Researchers there are developing a simulator for shale gas reservoirs that is intended to allow for better management of gas production, as well as improved drilling location selection and cost reduction.

Richard Sigal, Faruk Civan and Deepak Devegowda of OU’s Mewbourne College of Earth and Energy are the first to systematically tackle this challenge, the university said. The project is supported with $1.054 million from the Research for Partnership to Secure Energy for America plus an additional $250,000 in matching funds from a consortium of six oil and gas producers.

“Simulators for conventional reservoirs are not suited for shale gas reservoirs,” said Sigal. “An example of this is the deposition of frack water used to force the gas from the reservoir.

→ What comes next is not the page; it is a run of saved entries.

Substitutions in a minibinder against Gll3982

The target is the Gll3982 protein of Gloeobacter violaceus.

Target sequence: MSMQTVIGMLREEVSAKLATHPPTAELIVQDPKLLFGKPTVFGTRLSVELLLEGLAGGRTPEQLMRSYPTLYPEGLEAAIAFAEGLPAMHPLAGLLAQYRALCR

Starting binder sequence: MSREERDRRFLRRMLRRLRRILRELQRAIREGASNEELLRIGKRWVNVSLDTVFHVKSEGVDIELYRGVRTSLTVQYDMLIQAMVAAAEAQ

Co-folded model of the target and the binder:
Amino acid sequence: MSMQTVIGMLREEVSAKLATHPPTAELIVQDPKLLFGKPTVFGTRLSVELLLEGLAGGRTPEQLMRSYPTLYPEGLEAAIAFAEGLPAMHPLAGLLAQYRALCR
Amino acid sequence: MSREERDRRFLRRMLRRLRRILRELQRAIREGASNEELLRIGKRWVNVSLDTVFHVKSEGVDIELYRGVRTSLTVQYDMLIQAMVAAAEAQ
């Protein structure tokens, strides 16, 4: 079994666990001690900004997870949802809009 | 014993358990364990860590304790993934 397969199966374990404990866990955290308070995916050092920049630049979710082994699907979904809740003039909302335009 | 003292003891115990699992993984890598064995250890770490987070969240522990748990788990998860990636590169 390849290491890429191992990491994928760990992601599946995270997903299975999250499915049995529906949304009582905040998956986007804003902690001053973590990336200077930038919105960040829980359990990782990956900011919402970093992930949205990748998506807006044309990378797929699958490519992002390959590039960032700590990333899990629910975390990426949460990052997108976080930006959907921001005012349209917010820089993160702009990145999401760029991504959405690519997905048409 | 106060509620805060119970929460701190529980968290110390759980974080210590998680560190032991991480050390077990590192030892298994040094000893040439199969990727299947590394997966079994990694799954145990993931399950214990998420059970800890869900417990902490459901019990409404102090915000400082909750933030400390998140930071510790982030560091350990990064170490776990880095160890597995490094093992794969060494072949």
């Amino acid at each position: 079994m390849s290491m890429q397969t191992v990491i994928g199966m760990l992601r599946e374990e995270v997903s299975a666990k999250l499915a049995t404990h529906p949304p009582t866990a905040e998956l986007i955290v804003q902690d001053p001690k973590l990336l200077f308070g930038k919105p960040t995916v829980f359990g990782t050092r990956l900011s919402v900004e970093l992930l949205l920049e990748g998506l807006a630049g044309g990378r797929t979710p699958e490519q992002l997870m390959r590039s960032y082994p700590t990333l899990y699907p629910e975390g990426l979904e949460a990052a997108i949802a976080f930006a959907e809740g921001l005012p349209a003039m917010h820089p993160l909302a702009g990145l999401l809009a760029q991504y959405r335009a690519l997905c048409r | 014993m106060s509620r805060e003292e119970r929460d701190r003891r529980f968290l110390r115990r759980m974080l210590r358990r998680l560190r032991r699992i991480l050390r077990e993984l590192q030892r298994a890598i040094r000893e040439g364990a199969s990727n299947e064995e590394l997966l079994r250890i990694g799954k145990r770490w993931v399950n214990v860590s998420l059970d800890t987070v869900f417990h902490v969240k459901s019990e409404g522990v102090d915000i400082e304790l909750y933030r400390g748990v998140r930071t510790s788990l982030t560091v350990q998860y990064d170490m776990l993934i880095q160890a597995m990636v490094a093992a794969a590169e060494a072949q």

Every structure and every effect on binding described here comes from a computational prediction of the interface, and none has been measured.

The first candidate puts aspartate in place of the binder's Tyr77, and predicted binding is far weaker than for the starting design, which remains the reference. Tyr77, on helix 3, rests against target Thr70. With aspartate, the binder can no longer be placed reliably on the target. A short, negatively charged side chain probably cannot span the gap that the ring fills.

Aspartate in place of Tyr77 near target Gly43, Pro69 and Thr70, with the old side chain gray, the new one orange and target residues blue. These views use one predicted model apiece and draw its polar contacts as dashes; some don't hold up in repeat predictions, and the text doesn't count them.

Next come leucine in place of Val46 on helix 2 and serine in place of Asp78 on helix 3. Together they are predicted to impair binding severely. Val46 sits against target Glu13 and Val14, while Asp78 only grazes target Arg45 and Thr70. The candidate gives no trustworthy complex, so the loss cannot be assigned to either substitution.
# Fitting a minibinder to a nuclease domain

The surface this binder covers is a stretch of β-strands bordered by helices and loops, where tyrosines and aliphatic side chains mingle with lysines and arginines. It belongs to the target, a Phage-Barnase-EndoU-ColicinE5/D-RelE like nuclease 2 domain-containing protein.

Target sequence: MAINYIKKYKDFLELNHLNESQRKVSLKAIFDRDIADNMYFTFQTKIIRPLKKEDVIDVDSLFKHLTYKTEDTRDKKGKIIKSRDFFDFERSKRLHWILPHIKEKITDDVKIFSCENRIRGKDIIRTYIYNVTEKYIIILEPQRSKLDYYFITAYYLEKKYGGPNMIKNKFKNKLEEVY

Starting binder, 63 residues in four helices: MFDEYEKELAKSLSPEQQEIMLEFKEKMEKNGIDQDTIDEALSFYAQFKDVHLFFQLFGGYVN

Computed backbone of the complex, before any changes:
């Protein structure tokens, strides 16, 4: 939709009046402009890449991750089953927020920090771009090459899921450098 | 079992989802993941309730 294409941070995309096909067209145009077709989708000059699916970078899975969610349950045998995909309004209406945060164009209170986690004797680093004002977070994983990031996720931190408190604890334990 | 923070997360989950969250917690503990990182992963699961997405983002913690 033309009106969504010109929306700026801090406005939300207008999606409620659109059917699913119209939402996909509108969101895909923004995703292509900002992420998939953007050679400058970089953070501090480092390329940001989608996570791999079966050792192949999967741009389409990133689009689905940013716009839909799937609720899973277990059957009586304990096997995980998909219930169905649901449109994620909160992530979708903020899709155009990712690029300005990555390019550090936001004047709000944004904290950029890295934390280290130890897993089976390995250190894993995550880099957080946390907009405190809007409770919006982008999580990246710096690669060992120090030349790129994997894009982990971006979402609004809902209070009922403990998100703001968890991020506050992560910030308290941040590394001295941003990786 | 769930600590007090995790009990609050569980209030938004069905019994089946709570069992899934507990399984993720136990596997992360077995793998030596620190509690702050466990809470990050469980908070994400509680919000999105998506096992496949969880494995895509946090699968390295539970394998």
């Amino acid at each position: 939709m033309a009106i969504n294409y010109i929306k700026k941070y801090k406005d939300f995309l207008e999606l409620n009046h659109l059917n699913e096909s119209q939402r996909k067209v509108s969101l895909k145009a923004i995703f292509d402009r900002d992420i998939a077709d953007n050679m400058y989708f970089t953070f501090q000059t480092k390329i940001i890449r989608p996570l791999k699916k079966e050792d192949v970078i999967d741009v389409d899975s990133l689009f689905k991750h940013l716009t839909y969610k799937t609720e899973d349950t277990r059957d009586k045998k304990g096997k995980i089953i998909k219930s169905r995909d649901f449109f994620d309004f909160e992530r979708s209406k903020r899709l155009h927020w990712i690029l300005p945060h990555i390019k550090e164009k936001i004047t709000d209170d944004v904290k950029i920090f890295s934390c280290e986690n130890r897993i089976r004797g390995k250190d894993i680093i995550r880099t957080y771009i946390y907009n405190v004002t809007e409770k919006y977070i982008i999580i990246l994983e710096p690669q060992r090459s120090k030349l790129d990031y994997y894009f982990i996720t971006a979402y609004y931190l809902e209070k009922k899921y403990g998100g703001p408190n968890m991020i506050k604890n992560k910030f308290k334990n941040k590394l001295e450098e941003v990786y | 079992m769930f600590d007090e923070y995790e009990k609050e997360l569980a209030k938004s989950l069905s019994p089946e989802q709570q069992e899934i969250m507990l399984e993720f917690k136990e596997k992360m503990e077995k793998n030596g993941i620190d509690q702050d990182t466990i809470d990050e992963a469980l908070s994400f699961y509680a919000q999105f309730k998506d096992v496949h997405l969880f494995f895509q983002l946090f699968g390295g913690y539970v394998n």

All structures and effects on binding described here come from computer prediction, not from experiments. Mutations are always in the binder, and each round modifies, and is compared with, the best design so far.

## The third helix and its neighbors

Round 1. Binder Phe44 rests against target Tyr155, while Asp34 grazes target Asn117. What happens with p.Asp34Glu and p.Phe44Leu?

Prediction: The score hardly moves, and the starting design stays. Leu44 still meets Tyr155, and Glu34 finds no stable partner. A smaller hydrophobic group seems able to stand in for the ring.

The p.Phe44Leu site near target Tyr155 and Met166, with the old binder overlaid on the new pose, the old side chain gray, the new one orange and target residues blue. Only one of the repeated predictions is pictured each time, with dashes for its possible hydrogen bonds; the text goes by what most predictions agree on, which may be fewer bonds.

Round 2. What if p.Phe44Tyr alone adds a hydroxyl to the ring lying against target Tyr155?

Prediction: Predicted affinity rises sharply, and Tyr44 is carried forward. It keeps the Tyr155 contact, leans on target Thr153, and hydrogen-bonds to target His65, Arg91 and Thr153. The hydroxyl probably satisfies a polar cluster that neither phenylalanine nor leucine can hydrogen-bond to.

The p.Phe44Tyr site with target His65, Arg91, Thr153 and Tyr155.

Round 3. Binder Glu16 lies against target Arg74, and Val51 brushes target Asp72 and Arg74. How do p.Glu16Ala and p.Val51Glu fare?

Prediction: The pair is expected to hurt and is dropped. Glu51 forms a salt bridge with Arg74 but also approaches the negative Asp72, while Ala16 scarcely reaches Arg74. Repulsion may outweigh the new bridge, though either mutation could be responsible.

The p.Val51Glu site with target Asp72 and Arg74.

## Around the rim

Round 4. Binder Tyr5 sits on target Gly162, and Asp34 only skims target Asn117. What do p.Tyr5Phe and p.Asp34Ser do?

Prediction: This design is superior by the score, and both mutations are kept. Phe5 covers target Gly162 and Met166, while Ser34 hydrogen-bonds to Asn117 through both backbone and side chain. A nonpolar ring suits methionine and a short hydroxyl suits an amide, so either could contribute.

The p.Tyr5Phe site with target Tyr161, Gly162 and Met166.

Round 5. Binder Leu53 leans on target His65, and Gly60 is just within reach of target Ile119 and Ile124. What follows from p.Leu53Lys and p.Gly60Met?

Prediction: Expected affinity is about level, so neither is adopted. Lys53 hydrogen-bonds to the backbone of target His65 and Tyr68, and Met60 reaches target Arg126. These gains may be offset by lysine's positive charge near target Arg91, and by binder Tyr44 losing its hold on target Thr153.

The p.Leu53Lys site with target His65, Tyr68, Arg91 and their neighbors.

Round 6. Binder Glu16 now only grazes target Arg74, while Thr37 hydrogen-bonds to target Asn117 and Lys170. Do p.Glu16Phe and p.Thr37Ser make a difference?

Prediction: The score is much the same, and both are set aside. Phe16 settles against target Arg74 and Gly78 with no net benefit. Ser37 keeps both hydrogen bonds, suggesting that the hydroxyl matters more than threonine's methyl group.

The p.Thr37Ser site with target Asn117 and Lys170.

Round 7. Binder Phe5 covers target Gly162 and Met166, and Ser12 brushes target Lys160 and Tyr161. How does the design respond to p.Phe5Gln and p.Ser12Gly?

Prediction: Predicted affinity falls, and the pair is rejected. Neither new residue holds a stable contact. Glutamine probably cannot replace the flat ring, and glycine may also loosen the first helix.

In a shale gas reservoir, massive hydraulic fracturing opens up the reservoir so the gas can flow. This involves pumping a large amount of water into the reservoir. In conventional reservoirs all this water is produced back, but in shale gas reservoirs only a small percentage of the water is produced.”

Reservoir simulators currently available do not successfully predict volumes of produced water, Sigal said. “Researchers need to model the deposition of this [fracking] water to better understand the reservoir and address concerns the effects this water can have on shallow aquifers. One goal of the simulator project is to determine and provide the capacity to model frac water deposition,” he said.

Researchers at the university are making use of a new $2 million microscope to examine the porosity of shale reservoir rock. Carl H. Sondergeld and his collaborators have found two kinds of pore space in the rocks. Besides inorganic pore space where one would expect to find gas, the research discovered pores the size of nanometers in the organic portion of the rock. “This discovery needs to be incorporated into the simulator design,” Sigal said.

OU researchers recognized that the physics of fluid flow and storage are different in the inorganic and the organic portions of shale gas reservoirs. The reservoirs also contain both natural and induced fracture systems each with different properties.

“There are three basic issues with the physics of these natural non-porous systems,” the researchers said. “First, the standard equations used to describe gas transport are incorrect in the small pores in the organic material where a significant portion of the hydrocarbon gas is stored.” Researchers studying artificial nanomaterials have developed new gas transport equations that need to be adapted to the complicated pore spaces that describe shale reservoirs, they said.

Secondly, in standard simulators, an assumption known as instantaneous capillary equilibrium provides the relationship between the gas and water pressure. Equilibrium cannot be maintained because of differences in the transport rates for water and gas in shale gas reservoirs, so the standard equations must be modified, according to the OU researchers. “Finally, the very large capillary forces caused by the very small pore size require a different treatment of relative permeability, which controls the relative transport of the water and gas,” they said.

“This is a three-year project to develop the new simulator starting with the fundamentals,” Sigal said. “We have already developed a 1-D model. The next step will be to build a simple 3-D testbed system. At first, we will test this model against models run on commercial simulators.

“Next, we will build modules that incorporate the individual modifications needed for conventional simulators to correctly model shale gas reservoirs. These modules will be available for adoption by industry for use in existing company or commercial simulators. Finally, we will use the modified simulators to history-match production from existing reservoirs. Our commercial sponsors will provide data for this.”